▸ Material for this exercise:
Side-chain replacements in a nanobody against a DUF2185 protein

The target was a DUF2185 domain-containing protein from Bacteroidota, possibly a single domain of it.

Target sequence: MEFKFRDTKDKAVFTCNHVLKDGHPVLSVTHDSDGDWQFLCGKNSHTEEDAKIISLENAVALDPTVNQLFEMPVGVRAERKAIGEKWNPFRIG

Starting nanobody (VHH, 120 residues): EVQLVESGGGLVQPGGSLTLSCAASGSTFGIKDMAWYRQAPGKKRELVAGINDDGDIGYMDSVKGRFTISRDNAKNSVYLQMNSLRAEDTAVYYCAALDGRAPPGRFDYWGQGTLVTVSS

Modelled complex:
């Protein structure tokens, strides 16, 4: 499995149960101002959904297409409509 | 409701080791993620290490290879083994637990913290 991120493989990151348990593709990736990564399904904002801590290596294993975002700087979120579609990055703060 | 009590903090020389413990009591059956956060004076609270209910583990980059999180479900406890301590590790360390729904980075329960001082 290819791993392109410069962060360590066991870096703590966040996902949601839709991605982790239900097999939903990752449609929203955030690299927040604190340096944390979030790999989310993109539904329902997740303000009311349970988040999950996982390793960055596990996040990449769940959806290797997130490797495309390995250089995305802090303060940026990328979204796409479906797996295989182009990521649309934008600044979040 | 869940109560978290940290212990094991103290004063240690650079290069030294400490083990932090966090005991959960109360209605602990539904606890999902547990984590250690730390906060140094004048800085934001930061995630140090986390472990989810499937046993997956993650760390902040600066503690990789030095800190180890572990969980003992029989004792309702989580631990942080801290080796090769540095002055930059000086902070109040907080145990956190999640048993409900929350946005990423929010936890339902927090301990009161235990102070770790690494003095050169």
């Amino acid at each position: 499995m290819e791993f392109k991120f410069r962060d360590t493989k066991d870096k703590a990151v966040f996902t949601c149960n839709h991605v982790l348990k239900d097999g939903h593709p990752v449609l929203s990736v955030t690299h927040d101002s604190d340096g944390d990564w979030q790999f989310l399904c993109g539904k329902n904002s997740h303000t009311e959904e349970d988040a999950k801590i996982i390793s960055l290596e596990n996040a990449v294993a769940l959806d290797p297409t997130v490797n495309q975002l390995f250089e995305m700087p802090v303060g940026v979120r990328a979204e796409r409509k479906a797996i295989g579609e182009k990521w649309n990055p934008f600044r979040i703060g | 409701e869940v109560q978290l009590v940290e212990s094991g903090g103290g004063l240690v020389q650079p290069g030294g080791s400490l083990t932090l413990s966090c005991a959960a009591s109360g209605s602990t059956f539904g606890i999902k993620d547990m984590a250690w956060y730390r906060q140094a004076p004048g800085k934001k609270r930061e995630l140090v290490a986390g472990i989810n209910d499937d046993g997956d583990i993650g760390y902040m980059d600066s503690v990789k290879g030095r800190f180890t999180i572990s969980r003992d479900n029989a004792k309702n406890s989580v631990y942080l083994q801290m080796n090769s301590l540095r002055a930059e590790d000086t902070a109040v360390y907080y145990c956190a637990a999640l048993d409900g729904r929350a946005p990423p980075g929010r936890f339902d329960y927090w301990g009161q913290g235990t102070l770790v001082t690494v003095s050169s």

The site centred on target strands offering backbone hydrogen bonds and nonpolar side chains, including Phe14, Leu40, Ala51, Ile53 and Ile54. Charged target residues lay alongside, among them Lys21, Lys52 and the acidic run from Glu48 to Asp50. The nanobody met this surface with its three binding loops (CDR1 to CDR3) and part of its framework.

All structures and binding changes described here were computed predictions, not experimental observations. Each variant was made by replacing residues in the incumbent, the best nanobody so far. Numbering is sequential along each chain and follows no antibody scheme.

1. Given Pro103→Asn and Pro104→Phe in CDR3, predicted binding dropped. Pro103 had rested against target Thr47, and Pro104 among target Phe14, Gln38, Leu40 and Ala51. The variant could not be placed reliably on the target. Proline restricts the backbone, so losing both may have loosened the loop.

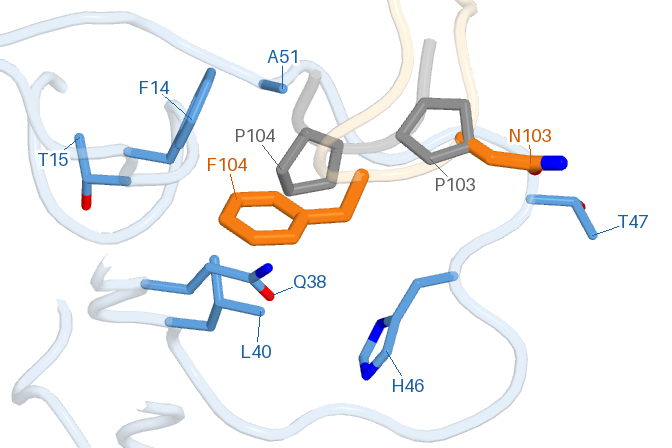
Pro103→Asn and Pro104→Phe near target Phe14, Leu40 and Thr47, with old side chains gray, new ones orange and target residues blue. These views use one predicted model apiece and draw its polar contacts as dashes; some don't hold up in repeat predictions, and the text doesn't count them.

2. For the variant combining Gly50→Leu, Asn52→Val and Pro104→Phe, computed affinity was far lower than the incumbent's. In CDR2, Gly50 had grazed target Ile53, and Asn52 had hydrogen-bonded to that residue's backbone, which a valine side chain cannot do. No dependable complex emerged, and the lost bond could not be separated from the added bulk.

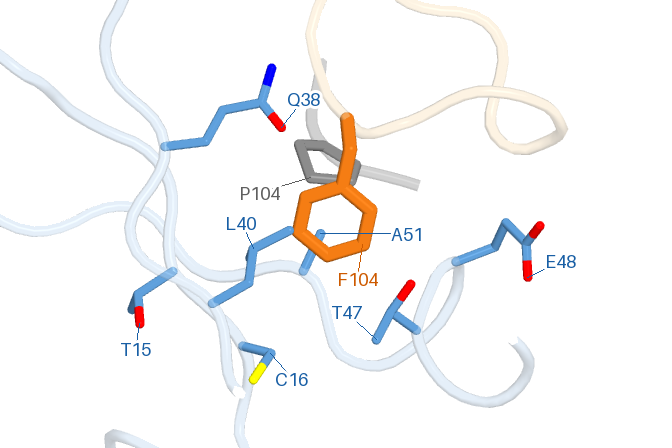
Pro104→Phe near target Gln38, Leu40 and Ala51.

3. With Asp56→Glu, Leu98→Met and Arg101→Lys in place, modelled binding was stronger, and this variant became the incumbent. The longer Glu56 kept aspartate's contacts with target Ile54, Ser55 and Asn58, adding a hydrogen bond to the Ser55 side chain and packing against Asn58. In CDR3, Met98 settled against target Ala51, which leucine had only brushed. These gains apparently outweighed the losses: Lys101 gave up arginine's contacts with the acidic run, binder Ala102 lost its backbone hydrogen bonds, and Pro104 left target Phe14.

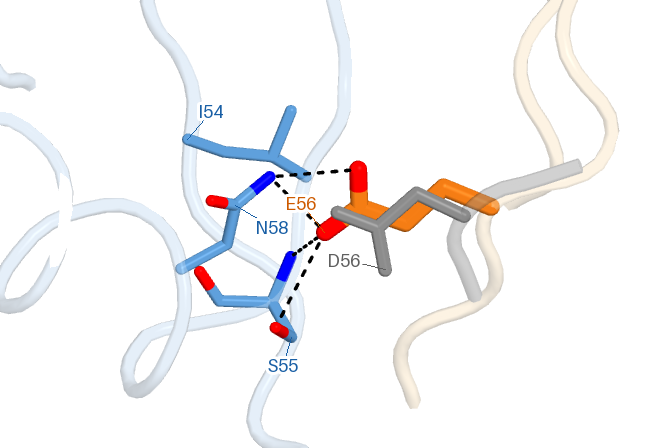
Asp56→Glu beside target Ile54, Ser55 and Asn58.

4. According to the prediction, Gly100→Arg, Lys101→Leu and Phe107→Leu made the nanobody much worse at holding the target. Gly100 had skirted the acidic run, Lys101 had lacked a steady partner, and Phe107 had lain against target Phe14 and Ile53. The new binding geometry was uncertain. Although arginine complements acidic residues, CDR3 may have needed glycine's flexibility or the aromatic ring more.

...

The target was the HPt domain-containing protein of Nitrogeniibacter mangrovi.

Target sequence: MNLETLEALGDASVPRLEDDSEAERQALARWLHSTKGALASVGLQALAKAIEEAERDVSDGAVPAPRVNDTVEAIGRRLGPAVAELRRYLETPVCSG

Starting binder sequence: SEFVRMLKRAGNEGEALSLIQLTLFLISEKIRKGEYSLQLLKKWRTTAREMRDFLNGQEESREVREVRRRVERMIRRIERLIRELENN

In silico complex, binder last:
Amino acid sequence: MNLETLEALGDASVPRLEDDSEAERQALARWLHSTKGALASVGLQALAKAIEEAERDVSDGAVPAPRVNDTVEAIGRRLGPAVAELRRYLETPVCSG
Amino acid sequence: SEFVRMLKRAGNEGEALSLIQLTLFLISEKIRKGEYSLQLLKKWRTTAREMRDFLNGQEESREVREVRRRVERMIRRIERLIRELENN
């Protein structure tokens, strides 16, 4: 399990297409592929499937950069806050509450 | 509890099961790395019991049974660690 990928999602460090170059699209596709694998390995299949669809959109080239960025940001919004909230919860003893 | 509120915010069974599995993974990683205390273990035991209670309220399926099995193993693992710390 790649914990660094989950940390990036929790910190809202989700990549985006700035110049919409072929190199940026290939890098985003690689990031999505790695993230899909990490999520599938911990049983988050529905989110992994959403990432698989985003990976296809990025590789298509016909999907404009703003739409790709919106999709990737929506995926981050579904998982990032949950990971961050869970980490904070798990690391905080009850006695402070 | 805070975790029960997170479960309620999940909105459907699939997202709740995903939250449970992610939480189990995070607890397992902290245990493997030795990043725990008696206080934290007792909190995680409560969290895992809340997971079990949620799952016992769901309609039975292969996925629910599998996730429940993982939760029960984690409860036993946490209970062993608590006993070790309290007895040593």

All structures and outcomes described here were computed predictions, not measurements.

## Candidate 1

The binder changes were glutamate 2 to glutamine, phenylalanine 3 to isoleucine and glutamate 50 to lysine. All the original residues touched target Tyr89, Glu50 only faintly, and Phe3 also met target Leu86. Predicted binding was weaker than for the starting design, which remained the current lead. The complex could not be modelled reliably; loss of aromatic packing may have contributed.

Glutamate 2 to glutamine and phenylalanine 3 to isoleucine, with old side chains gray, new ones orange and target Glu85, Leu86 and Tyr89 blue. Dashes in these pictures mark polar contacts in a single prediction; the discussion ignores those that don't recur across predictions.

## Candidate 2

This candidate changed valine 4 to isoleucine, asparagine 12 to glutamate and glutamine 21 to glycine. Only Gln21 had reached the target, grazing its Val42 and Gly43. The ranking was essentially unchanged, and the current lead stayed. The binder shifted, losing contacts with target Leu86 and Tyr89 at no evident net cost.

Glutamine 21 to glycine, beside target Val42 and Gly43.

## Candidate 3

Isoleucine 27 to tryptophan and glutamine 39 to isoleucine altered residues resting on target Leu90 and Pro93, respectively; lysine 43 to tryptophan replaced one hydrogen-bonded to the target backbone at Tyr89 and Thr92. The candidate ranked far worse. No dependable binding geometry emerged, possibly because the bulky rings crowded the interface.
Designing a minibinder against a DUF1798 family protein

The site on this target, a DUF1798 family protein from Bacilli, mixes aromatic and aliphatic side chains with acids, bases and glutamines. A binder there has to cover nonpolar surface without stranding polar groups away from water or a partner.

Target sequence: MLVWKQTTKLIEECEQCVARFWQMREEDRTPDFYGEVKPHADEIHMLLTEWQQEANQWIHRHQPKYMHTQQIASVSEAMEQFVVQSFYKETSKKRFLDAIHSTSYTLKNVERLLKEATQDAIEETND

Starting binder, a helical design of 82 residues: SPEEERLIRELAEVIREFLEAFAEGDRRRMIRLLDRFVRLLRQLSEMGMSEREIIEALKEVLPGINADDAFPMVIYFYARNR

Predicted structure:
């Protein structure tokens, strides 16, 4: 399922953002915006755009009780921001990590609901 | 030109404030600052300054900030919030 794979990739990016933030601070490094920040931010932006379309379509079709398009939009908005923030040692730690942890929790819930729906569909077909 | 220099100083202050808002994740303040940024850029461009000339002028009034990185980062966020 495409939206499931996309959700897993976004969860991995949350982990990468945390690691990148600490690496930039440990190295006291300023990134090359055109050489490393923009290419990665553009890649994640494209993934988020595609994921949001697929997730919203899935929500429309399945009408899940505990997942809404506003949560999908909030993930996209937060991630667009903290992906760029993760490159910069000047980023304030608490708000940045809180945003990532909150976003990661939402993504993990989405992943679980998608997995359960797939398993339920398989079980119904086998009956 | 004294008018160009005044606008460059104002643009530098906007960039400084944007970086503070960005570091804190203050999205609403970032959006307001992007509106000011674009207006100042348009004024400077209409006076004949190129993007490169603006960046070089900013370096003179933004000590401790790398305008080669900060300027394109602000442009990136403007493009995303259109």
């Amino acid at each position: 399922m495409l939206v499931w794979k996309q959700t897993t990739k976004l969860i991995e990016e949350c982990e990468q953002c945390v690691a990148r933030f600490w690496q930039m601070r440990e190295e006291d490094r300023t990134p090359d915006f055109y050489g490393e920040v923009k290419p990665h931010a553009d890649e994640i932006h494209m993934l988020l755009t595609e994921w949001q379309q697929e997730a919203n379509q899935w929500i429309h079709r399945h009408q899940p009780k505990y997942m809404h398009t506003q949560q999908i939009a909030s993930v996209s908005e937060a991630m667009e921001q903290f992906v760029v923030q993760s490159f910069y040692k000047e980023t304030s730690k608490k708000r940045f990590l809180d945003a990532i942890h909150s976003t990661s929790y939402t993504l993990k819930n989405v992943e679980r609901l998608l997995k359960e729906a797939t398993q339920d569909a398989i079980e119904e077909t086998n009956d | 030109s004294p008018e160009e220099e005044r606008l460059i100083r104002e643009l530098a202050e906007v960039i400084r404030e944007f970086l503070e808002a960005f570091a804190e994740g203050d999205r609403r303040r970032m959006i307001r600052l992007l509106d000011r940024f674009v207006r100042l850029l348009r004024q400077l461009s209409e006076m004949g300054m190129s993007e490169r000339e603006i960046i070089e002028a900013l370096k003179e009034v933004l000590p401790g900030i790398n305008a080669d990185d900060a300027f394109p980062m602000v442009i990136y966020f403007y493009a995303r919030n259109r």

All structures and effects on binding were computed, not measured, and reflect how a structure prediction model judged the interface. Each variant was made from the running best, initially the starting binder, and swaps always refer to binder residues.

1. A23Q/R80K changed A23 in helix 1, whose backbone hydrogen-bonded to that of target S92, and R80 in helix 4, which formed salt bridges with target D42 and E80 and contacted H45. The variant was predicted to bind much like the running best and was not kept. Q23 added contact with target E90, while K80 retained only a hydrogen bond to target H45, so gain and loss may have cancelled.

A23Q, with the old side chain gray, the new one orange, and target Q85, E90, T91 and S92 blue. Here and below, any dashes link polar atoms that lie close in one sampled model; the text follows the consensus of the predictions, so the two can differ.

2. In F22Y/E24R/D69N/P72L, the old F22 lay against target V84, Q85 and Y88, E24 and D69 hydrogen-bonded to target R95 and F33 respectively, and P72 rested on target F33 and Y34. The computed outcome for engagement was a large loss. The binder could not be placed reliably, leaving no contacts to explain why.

▸ Work order: The answer should consist of every line above in which "beside" appears.

▸ Answer to this exercise:
Asp56→Glu beside target Ile54, Ser55 and Asn58.
Glutamine 21 to glycine, beside target Val42 and Gly43.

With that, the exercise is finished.